**Task goal**
Go through the data below and return each line where the string "MDIERFKQQHVQILQIIHRMRQLAAAGVAENASGLAREIRLMKSKVALHLSIENDILYPRLEKQADAQVARLAREYQEEMKTLASGFGHFVERWGAESAVGGDPEGFRRDCNTVLKALHRRIQRENTEFYPQVEAL" occurs.

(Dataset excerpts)
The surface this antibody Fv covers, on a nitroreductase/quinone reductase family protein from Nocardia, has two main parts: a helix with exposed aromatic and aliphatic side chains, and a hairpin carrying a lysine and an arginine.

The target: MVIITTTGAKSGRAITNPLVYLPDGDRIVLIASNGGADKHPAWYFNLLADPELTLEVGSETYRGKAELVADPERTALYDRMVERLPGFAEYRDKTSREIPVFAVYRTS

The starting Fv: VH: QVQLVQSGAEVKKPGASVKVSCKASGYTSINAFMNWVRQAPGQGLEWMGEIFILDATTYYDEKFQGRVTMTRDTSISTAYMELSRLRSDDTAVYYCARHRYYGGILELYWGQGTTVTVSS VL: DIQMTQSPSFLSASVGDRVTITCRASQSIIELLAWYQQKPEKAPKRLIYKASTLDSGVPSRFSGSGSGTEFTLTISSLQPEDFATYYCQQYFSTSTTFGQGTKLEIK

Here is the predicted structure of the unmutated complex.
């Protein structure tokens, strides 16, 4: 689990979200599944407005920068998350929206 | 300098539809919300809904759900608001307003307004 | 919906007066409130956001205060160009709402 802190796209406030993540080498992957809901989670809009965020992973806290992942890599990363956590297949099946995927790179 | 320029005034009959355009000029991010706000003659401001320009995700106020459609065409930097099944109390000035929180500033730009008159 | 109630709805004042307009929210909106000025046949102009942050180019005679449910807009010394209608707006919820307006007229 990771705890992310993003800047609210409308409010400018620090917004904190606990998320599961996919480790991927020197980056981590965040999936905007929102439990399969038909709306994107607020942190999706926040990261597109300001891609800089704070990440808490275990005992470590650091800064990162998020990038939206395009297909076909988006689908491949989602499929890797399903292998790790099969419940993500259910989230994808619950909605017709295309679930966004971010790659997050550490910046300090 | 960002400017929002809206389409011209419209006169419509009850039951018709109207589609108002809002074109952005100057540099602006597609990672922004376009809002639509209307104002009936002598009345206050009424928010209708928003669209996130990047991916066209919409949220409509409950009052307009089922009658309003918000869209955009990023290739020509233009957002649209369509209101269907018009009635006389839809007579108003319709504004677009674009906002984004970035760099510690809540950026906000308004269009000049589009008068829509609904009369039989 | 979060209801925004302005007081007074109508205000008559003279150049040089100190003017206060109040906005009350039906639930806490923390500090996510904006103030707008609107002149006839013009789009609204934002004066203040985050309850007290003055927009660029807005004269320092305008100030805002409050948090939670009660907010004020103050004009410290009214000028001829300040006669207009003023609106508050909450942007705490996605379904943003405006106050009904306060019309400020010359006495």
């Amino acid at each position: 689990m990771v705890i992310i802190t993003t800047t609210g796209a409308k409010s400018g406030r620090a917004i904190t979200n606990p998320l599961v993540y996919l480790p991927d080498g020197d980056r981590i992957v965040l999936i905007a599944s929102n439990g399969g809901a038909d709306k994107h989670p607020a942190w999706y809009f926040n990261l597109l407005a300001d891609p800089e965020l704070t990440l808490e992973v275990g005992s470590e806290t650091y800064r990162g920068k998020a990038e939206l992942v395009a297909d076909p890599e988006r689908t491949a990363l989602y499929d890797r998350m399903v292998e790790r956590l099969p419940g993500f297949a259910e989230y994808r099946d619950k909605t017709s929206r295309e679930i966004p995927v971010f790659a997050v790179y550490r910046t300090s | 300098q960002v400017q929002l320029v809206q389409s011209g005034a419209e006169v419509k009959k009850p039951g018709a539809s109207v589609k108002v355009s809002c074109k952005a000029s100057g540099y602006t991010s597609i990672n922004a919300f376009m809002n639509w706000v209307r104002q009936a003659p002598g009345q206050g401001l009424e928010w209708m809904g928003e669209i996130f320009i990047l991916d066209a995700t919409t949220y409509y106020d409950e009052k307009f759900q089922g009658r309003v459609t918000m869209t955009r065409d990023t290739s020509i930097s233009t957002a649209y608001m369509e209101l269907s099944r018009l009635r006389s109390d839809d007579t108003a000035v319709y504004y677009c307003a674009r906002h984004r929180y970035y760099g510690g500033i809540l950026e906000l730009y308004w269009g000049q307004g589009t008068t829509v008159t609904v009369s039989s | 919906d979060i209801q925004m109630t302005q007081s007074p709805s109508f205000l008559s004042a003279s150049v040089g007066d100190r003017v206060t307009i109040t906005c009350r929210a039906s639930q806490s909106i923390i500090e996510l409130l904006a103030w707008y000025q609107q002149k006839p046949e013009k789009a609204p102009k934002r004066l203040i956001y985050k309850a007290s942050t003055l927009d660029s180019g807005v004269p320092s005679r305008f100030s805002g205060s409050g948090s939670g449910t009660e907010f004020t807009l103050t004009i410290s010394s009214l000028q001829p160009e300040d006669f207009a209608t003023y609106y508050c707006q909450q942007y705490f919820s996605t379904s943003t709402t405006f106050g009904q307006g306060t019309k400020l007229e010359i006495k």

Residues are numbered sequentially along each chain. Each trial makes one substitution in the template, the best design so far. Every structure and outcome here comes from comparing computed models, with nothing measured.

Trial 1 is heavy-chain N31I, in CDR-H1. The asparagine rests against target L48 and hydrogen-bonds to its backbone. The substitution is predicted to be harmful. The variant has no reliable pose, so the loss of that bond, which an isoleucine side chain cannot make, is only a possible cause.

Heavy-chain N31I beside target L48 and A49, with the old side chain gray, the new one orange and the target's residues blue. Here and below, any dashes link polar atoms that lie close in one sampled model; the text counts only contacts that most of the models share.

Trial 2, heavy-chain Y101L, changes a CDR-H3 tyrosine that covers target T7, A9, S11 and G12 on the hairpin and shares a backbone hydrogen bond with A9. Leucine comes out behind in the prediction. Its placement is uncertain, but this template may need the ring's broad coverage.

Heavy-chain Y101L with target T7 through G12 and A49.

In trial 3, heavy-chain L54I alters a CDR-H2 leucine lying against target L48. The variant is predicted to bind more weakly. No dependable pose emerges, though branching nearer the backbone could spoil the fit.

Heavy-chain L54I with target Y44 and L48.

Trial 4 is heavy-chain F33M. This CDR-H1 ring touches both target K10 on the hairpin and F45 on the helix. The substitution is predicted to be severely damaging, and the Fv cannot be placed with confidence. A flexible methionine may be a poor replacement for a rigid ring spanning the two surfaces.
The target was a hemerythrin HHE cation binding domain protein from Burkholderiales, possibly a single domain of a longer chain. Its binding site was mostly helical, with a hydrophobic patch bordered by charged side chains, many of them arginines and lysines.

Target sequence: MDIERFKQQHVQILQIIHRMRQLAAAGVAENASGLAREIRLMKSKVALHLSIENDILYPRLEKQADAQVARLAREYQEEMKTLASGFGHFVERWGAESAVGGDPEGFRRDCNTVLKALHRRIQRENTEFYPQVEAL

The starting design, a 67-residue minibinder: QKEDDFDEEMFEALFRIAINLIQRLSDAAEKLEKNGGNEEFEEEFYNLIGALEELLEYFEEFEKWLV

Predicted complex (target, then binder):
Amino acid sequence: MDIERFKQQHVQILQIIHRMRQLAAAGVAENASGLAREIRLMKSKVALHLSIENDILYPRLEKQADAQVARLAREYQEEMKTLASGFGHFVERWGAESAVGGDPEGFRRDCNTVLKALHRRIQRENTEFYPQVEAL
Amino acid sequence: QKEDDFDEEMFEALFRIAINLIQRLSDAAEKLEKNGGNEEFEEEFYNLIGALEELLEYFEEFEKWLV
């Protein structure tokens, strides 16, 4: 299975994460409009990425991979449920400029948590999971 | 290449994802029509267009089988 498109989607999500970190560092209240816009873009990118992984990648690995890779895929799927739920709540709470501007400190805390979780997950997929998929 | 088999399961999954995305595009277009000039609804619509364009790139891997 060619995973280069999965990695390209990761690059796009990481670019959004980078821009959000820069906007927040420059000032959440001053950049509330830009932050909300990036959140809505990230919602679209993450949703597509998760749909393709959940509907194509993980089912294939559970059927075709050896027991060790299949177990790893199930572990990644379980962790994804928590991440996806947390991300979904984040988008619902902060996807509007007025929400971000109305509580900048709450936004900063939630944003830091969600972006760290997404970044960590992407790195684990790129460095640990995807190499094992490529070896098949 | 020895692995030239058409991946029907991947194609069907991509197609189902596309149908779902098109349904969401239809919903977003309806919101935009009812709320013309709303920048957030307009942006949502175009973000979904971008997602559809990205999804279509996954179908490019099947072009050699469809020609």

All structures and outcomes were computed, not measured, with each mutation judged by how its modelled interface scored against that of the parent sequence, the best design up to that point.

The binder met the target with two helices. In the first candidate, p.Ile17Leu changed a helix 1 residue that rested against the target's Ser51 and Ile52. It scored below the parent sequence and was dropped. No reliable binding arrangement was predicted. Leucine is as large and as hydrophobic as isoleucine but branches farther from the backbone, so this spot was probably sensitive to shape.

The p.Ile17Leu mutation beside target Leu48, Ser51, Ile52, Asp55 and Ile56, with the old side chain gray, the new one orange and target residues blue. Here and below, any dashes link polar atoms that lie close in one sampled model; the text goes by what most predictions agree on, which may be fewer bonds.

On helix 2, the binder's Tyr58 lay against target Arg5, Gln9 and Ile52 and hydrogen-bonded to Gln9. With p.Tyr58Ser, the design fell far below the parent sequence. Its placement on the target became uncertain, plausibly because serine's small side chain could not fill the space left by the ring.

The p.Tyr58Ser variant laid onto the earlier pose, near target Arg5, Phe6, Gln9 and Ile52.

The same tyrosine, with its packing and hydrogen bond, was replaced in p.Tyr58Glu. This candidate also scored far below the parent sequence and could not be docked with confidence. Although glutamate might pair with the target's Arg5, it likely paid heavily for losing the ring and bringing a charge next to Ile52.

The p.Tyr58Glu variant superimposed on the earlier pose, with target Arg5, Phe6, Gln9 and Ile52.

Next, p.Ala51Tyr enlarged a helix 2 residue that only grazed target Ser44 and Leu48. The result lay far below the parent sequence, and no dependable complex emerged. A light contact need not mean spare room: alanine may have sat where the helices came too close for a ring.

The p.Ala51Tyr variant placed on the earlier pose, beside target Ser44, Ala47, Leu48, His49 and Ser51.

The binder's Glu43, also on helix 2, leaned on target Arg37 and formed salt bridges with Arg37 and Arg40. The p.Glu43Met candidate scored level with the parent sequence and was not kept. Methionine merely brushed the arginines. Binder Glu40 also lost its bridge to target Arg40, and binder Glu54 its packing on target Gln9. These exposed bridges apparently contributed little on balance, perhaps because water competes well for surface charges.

**Exercise solution**
Target sequence: MDIERFKQQHVQILQIIHRMRQLAAAGVAENASGLAREIRLMKSKVALHLSIENDILYPRLEKQADAQVARLAREYQEEMKTLASGFGHFVERWGAESAVGGDPEGFRRDCNTVLKALHRRIQRENTEFYPQVEAL
Amino acid sequence: MDIERFKQQHVQILQIIHRMRQLAAAGVAENASGLAREIRLMKSKVALHLSIENDILYPRLEKQADAQVARLAREYQEEMKTLASGFGHFVERWGAESAVGGDPEGFRRDCNTVLKALHRRIQRENTEFYPQVEAL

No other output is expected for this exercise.